=== Begin Enclosure ===
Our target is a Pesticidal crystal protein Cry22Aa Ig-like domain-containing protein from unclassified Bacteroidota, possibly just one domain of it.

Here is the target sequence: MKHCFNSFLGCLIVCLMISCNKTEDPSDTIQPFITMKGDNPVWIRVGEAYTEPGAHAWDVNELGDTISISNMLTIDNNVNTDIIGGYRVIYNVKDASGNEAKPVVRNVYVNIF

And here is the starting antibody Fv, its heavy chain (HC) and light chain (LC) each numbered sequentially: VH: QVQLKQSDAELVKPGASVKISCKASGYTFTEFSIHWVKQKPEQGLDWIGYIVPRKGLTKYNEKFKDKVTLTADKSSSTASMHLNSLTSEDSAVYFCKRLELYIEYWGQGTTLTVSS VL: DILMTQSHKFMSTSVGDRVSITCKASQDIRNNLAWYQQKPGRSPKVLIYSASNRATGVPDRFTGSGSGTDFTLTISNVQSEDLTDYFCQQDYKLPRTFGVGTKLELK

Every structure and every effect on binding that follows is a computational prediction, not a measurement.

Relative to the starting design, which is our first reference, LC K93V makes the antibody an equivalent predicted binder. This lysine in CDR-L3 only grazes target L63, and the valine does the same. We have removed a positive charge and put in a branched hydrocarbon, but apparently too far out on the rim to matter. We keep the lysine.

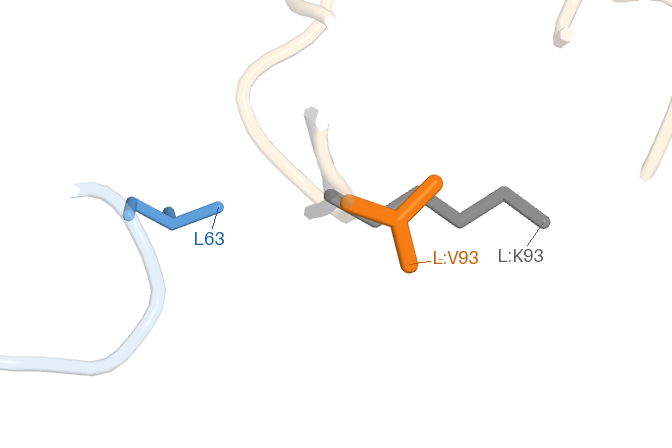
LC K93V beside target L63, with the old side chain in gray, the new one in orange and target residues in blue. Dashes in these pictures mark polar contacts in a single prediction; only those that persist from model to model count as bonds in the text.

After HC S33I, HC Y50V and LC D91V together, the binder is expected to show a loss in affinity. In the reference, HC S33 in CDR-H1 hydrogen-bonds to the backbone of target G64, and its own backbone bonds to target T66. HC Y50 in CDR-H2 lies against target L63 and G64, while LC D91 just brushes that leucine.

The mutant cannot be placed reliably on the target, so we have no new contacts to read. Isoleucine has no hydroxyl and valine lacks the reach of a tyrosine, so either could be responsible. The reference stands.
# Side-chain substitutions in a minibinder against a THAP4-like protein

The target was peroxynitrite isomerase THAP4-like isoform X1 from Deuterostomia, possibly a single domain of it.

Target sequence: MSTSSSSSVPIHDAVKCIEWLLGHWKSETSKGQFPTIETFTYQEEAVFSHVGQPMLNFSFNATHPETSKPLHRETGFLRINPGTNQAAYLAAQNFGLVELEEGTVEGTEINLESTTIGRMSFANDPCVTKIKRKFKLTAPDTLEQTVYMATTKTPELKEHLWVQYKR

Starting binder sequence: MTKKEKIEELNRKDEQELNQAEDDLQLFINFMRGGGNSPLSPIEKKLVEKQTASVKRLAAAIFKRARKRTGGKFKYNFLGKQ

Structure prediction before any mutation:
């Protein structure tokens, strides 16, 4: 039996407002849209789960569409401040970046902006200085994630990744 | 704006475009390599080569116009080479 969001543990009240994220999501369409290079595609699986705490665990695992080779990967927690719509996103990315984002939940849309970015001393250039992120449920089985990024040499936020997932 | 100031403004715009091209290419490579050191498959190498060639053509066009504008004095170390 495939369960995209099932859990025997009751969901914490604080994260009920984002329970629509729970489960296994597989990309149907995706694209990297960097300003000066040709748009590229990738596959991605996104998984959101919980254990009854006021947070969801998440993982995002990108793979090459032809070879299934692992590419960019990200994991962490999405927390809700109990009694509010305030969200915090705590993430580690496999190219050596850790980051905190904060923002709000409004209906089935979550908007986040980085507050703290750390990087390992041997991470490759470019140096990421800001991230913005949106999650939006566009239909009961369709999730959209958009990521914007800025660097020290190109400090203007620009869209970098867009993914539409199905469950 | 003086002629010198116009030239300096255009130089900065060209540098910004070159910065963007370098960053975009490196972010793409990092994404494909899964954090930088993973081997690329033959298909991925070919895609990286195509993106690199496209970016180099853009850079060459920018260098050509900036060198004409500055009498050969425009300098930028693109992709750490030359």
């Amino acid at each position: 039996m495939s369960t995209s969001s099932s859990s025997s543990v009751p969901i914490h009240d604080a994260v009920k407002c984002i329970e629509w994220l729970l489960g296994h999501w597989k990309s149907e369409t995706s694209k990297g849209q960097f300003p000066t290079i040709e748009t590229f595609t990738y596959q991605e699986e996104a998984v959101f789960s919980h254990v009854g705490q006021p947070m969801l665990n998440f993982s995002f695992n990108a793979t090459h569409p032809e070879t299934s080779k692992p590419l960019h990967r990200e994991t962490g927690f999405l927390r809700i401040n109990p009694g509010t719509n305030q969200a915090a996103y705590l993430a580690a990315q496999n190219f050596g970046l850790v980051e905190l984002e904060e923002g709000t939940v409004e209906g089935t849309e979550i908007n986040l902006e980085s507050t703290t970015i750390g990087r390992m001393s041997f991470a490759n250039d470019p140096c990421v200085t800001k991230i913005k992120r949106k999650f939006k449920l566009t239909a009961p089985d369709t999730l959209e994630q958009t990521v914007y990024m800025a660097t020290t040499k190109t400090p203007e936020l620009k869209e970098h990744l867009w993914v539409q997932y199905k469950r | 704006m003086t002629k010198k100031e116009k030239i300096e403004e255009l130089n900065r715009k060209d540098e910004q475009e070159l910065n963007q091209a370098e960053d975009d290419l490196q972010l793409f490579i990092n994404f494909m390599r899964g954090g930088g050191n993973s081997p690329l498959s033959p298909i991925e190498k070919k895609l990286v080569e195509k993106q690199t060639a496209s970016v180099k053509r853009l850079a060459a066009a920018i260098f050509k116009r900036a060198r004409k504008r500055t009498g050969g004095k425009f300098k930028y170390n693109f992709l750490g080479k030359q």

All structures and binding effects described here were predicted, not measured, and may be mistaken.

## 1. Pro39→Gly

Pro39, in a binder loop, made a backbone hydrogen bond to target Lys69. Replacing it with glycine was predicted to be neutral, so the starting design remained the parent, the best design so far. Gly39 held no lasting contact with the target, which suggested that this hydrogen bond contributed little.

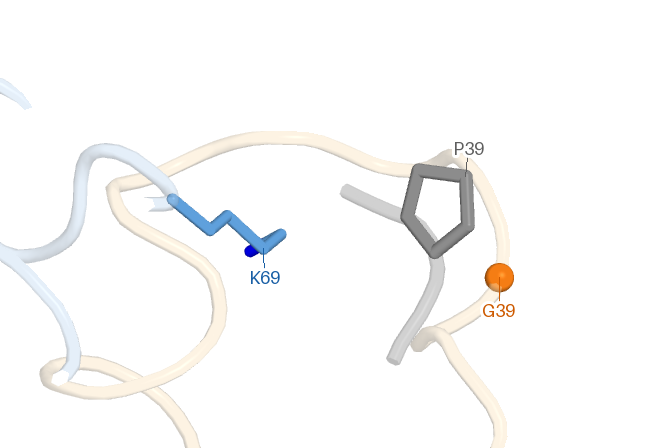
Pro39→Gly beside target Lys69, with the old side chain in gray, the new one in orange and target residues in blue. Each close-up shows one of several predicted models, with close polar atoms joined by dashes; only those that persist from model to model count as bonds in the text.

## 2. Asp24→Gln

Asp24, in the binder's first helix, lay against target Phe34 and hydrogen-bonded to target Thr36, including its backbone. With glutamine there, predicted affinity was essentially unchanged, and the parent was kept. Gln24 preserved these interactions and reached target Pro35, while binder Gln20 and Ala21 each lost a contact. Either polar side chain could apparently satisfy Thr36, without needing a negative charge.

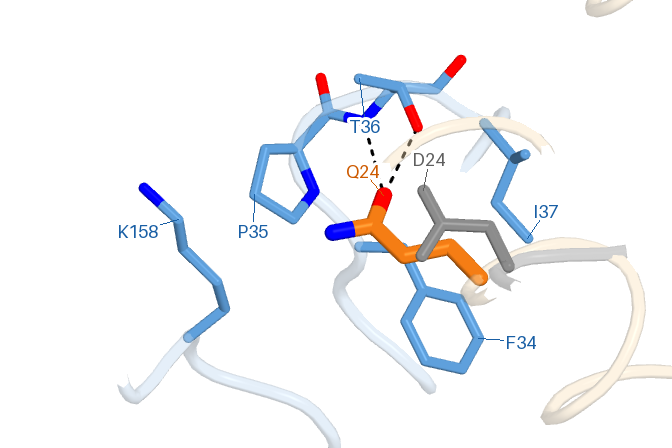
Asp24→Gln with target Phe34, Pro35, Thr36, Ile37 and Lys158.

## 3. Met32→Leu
=== End Enclosure ===
- **Activity**
Write the lines out again exactly, beginning at the one containing "Asp24, in the" and ending with the last line of the entries, but without any pictures.

- **Exercise result**
Asp24, in the binder's first helix, lay against target Phe34 and hydrogen-bonded to target Thr36, including its backbone. With glutamine there, predicted affinity was essentially unchanged, and the parent was kept. Gln24 preserved these interactions and reached target Pro35, while binder Gln20 and Ala21 each lost a contact. Either polar side chain could apparently satisfy Thr36, without needing a negative charge.

Asp24→Gln with target Phe34, Pro35, Thr36, Ile37 and Lys158.

## 3. Met32→Leu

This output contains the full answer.